September 26, 2023
Over 6200 emails have been sent to the European Bank for Reconstruction Development (EBRD) calling for its next energy policy to end financing for fossil fuels and step up investments in the energy transition.
Between 2018 and 2021, the EBRD has lent EUR 2.9 billion to various oil and fossil gas projects around the globe, making it the fossil fuel industry’s third most generous multilateral financier. 
The Bank is currently in the process of updating its Energy Sector Strategy which would guide its energy investments until 2028. The current policy, adopted in December 2018, excluded support for thermal coal and upstream oil exploration and production, and last year the EBRD decided to stop financing all oil and upstream gas projects, apart from exceptional cases. The new draft strategy  suggests that the EBRD could continue lending to midstream and downstream fossil gas projects such as pipelines and power plants.

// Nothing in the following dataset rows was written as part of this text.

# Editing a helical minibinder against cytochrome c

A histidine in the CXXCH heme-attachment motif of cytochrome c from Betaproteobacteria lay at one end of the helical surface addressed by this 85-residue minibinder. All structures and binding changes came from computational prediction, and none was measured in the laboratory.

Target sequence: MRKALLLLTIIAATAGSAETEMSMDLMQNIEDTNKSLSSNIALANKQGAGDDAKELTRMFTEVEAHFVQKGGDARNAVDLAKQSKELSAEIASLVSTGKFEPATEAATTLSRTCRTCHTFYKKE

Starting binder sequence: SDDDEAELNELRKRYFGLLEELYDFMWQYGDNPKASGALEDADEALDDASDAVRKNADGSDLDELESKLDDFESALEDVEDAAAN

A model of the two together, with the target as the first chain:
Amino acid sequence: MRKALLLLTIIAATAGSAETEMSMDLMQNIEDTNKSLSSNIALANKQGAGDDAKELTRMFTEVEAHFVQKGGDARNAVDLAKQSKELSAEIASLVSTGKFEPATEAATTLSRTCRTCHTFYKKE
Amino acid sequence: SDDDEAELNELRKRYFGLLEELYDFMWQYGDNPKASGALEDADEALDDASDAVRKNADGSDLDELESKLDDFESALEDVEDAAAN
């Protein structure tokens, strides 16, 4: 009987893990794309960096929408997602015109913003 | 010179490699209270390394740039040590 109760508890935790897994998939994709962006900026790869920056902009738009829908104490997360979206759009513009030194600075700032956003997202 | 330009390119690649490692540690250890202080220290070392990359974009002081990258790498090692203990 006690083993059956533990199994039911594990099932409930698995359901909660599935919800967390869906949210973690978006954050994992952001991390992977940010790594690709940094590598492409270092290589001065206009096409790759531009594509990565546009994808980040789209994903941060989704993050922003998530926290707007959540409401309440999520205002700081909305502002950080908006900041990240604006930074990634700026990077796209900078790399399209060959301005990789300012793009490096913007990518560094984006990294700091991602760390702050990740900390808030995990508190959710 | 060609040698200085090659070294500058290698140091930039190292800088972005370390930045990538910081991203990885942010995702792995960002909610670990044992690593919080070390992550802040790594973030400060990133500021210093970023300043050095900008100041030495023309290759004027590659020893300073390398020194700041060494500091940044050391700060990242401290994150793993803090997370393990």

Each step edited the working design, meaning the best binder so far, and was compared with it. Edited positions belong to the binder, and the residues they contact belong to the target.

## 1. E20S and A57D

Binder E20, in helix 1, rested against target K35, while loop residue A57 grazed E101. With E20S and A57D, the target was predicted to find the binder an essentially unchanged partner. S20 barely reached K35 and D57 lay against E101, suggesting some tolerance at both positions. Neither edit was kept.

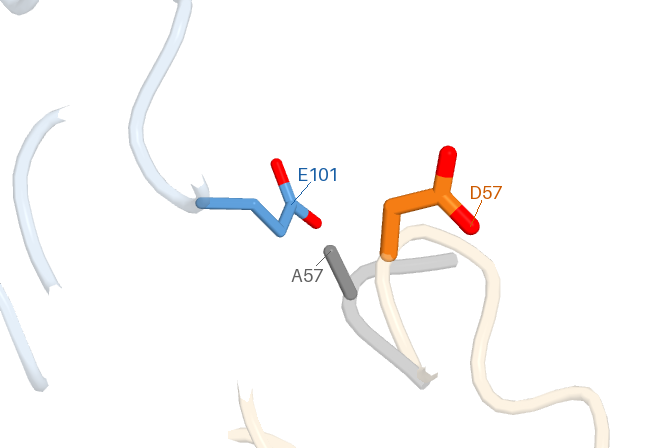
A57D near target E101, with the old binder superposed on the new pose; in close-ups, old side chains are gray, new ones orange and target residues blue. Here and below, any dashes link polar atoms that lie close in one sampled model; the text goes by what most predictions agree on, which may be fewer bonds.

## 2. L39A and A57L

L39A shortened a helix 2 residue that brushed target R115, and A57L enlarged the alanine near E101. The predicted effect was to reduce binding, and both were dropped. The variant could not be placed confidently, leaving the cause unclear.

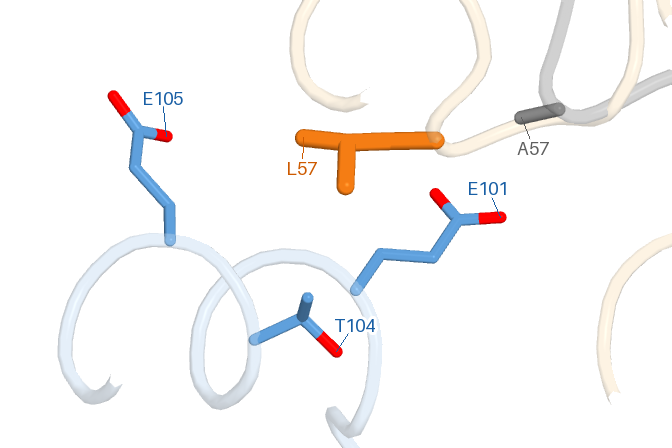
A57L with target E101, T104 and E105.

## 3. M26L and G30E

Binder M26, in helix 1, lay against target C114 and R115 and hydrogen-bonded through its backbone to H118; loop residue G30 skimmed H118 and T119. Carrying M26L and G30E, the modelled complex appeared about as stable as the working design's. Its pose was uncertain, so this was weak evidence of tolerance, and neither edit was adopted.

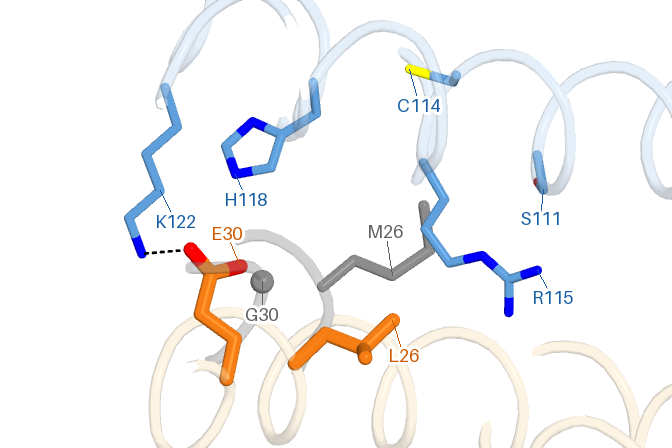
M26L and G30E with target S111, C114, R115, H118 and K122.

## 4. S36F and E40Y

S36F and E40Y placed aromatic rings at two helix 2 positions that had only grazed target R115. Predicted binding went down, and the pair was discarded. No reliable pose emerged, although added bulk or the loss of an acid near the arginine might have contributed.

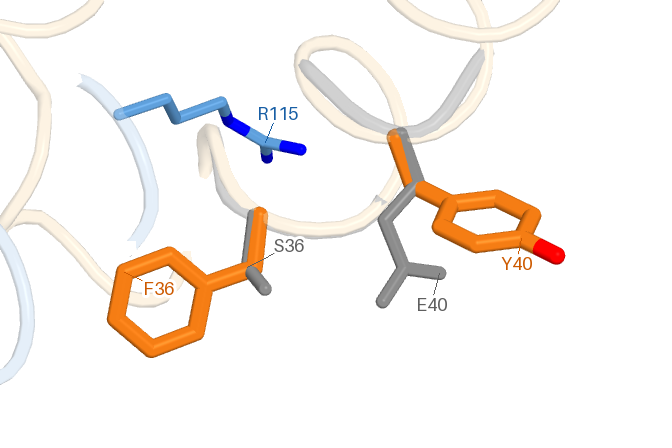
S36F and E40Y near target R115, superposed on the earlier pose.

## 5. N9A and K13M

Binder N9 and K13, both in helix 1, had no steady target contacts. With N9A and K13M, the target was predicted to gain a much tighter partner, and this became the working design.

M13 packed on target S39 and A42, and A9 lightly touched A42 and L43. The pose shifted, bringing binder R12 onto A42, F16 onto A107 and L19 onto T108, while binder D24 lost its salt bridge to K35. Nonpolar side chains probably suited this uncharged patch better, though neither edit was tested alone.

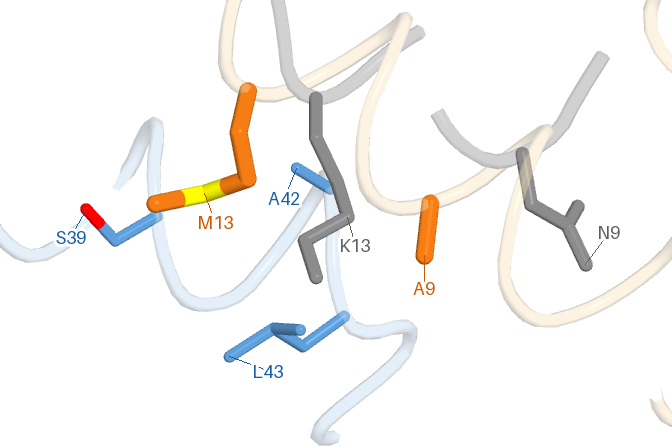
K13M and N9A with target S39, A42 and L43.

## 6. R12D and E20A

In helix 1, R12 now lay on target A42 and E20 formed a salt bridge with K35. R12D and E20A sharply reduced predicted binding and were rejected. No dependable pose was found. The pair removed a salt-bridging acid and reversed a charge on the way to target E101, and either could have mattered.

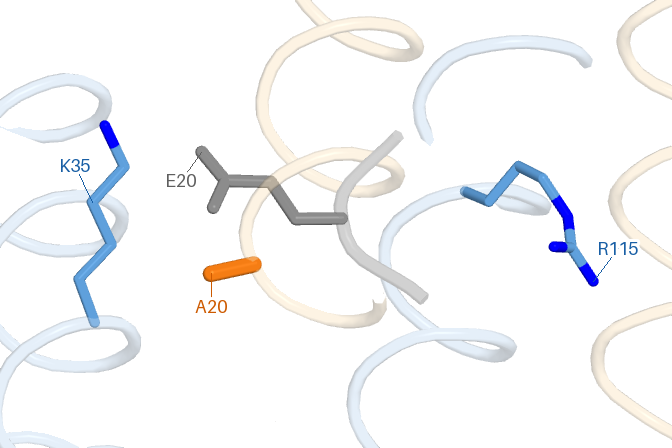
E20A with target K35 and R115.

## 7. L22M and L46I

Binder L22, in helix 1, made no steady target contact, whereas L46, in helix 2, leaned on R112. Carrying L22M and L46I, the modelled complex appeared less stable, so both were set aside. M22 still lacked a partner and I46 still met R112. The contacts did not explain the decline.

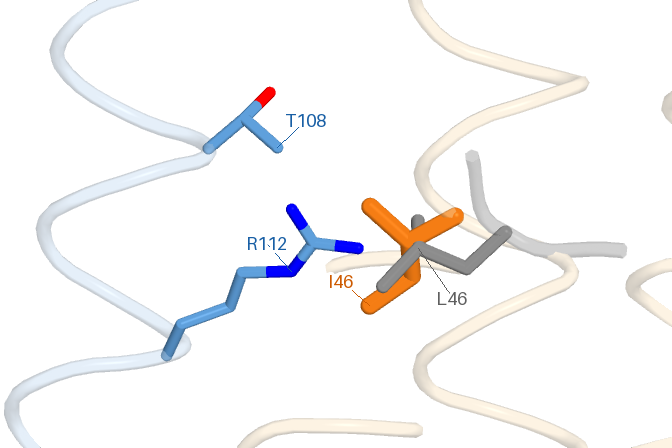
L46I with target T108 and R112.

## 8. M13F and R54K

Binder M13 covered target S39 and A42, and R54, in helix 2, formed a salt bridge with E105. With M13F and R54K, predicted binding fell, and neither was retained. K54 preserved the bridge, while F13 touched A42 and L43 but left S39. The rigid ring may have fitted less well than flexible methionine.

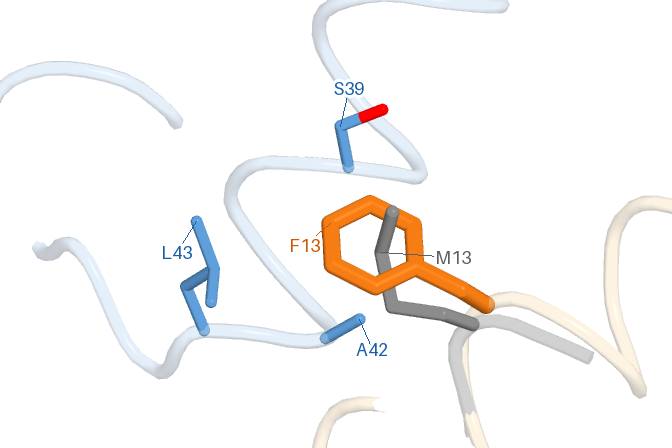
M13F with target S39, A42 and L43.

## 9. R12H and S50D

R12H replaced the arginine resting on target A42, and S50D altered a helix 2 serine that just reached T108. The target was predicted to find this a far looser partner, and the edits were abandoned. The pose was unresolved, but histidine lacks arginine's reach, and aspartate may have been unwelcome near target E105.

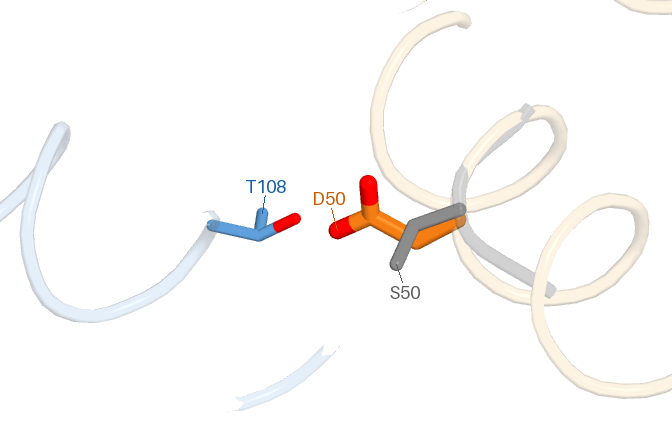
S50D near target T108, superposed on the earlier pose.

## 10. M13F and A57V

In fact, in parallel to the strategy update process and despite claiming its operations are aligned with the Paris Agreement, the Bank is nowadays considering financial support to multiple fossil fuels projects, including a controversial fossil gas pipeline between Greece and North Macedonia. If materialised, this massive project could be responsible for up to half of North Macedonia’s carbon budget by 2030. 
More than 6200 emails have been sent to the EBRD during the public consultation period for its next Energy Sector Strategy, which ended on Friday, 15 September, thanks to an online tool set up by civil society groups 350.org and CEE Bankwatch Network.
In these emails, members of the public urged the Bank to cease all support to the fossil fuels industry and instead double down on financing for a just energy transition in its countries of operation.
These calls come as deadly floods have devastated cities in Libya and India and massive wildfires wreaked havoc in Canada and Greece, hitting first and worst those most vulnerable.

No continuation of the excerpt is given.